■ Exercise prompt
When you restate the entries that follow, keep every word exactly and drop the pictures.
━━━ Data for processing
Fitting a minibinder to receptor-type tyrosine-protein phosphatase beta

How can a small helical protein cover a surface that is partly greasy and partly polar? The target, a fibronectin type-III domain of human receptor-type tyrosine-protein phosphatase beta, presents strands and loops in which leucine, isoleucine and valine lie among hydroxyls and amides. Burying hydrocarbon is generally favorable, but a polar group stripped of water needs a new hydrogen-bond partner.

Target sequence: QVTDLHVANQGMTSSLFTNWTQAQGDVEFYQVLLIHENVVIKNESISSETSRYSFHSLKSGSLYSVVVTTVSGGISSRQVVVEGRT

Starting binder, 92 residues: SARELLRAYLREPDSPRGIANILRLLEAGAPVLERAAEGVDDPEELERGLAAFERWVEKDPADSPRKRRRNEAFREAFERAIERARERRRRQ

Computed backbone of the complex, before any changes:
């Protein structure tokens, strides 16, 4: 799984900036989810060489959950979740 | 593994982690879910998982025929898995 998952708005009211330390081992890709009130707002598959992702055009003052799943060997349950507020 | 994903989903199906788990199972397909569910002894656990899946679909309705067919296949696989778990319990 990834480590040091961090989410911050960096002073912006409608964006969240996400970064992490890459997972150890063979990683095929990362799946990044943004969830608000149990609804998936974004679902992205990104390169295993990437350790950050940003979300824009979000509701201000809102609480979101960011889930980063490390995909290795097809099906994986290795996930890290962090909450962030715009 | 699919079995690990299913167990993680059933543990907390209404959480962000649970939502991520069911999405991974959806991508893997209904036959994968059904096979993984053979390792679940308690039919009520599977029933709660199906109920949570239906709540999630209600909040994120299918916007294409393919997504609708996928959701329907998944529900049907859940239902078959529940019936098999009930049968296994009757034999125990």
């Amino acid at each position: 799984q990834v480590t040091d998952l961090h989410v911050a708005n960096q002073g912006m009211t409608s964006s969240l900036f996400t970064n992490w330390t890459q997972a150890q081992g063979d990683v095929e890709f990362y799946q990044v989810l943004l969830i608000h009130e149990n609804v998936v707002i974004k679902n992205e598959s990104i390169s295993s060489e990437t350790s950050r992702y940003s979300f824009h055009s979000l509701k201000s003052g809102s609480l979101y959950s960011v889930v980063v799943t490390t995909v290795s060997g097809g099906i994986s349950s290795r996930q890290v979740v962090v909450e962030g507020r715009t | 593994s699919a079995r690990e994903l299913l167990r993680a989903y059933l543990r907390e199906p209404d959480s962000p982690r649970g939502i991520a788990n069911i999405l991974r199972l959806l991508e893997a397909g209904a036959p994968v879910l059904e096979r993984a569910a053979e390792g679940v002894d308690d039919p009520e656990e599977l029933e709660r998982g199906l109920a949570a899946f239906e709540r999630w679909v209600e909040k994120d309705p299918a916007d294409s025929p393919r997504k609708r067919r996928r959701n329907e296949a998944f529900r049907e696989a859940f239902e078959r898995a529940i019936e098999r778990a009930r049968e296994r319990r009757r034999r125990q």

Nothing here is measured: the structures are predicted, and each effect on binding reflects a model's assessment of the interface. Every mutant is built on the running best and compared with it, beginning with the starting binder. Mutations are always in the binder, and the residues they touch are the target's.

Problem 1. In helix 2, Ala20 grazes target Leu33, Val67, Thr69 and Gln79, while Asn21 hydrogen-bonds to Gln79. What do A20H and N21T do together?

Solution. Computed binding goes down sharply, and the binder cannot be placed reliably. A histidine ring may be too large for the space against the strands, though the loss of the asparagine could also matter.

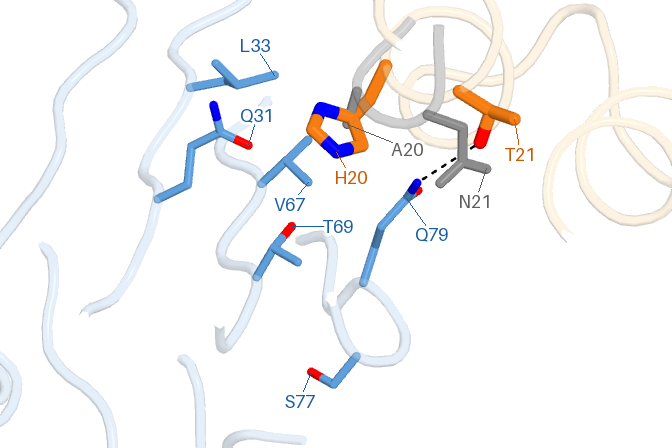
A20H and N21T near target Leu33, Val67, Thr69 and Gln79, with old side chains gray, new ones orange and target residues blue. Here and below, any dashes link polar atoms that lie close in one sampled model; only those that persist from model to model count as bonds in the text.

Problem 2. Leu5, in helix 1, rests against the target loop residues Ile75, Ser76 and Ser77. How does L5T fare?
━━━━━━
■ Written answer
Fitting a minibinder to receptor-type tyrosine-protein phosphatase beta

How can a small helical protein cover a surface that is partly greasy and partly polar? The target, a fibronectin type-III domain of human receptor-type tyrosine-protein phosphatase beta, presents strands and loops in which leucine, isoleucine and valine lie among hydroxyls and amides. Burying hydrocarbon is generally favorable, but a polar group stripped of water needs a new hydrogen-bond partner.

Target sequence: QVTDLHVANQGMTSSLFTNWTQAQGDVEFYQVLLIHENVVIKNESISSETSRYSFHSLKSGSLYSVVVTTVSGGISSRQVVVEGRT

Starting binder, 92 residues: SARELLRAYLREPDSPRGIANILRLLEAGAPVLERAAEGVDDPEELERGLAAFERWVEKDPADSPRKRRRNEAFREAFERAIERARERRRRQ

Computed backbone of the complex, before any changes:
């Protein structure tokens, strides 16, 4: 799984900036989810060489959950979740 | 593994982690879910998982025929898995 998952708005009211330390081992890709009130707002598959992702055009003052799943060997349950507020 | 994903989903199906788990199972397909569910002894656990899946679909309705067919296949696989778990319990 990834480590040091961090989410911050960096002073912006409608964006969240996400970064992490890459997972150890063979990683095929990362799946990044943004969830608000149990609804998936974004679902992205990104390169295993990437350790950050940003979300824009979000509701201000809102609480979101960011889930980063490390995909290795097809099906994986290795996930890290962090909450962030715009 | 699919079995690990299913167990993680059933543990907390209404959480962000649970939502991520069911999405991974959806991508893997209904036959994968059904096979993984053979390792679940308690039919009520599977029933709660199906109920949570239906709540999630209600909040994120299918916007294409393919997504609708996928959701329907998944529900049907859940239902078959529940019936098999009930049968296994009757034999125990």
């Amino acid at each position: 799984q990834v480590t040091d998952l961090h989410v911050a708005n960096q002073g912006m009211t409608s964006s969240l900036f996400t970064n992490w330390t890459q997972a150890q081992g063979d990683v095929e890709f990362y799946q990044v989810l943004l969830i608000h009130e149990n609804v998936v707002i974004k679902n992205e598959s990104i390169s295993s060489e990437t350790s950050r992702y940003s979300f824009h055009s979000l509701k201000s003052g809102s609480l979101y959950s960011v889930v980063v799943t490390t995909v290795s060997g097809g099906i994986s349950s290795r996930q890290v979740v962090v909450e962030g507020r715009t | 593994s699919a079995r690990e994903l299913l167990r993680a989903y059933l543990r907390e199906p209404d959480s962000p982690r649970g939502i991520a788990n069911i999405l991974r199972l959806l991508e893997a397909g209904a036959p994968v879910l059904e096979r993984a569910a053979e390792g679940v002894d308690d039919p009520e656990e599977l029933e709660r998982g199906l109920a949570a899946f239906e709540r999630w679909v209600e909040k994120d309705p299918a916007d294409s025929p393919r997504k609708r067919r996928r959701n329907e296949a998944f529900r049907e696989a859940f239902e078959r898995a529940i019936e098999r778990a009930r049968e296994r319990r009757r034999r125990q």

Nothing here is measured: the structures are predicted, and each effect on binding reflects a model's assessment of the interface. Every mutant is built on the running best and compared with it, beginning with the starting binder. Mutations are always in the binder, and the residues they touch are the target's.

Problem 1. In helix 2, Ala20 grazes target Leu33, Val67, Thr69 and Gln79, while Asn21 hydrogen-bonds to Gln79. What do A20H and N21T do together?

Solution. Computed binding goes down sharply, and the binder cannot be placed reliably. A histidine ring may be too large for the space against the strands, though the loss of the asparagine could also matter.

A20H and N21T near target Leu33, Val67, Thr69 and Gln79, with old side chains gray, new ones orange and target residues blue. Here and below, any dashes link polar atoms that lie close in one sampled model; only those that persist from model to model count as bonds in the text.

Problem 2. Leu5, in helix 1, rests against the target loop residues Ile75, Ser76 and Ser77. How does L5T fare?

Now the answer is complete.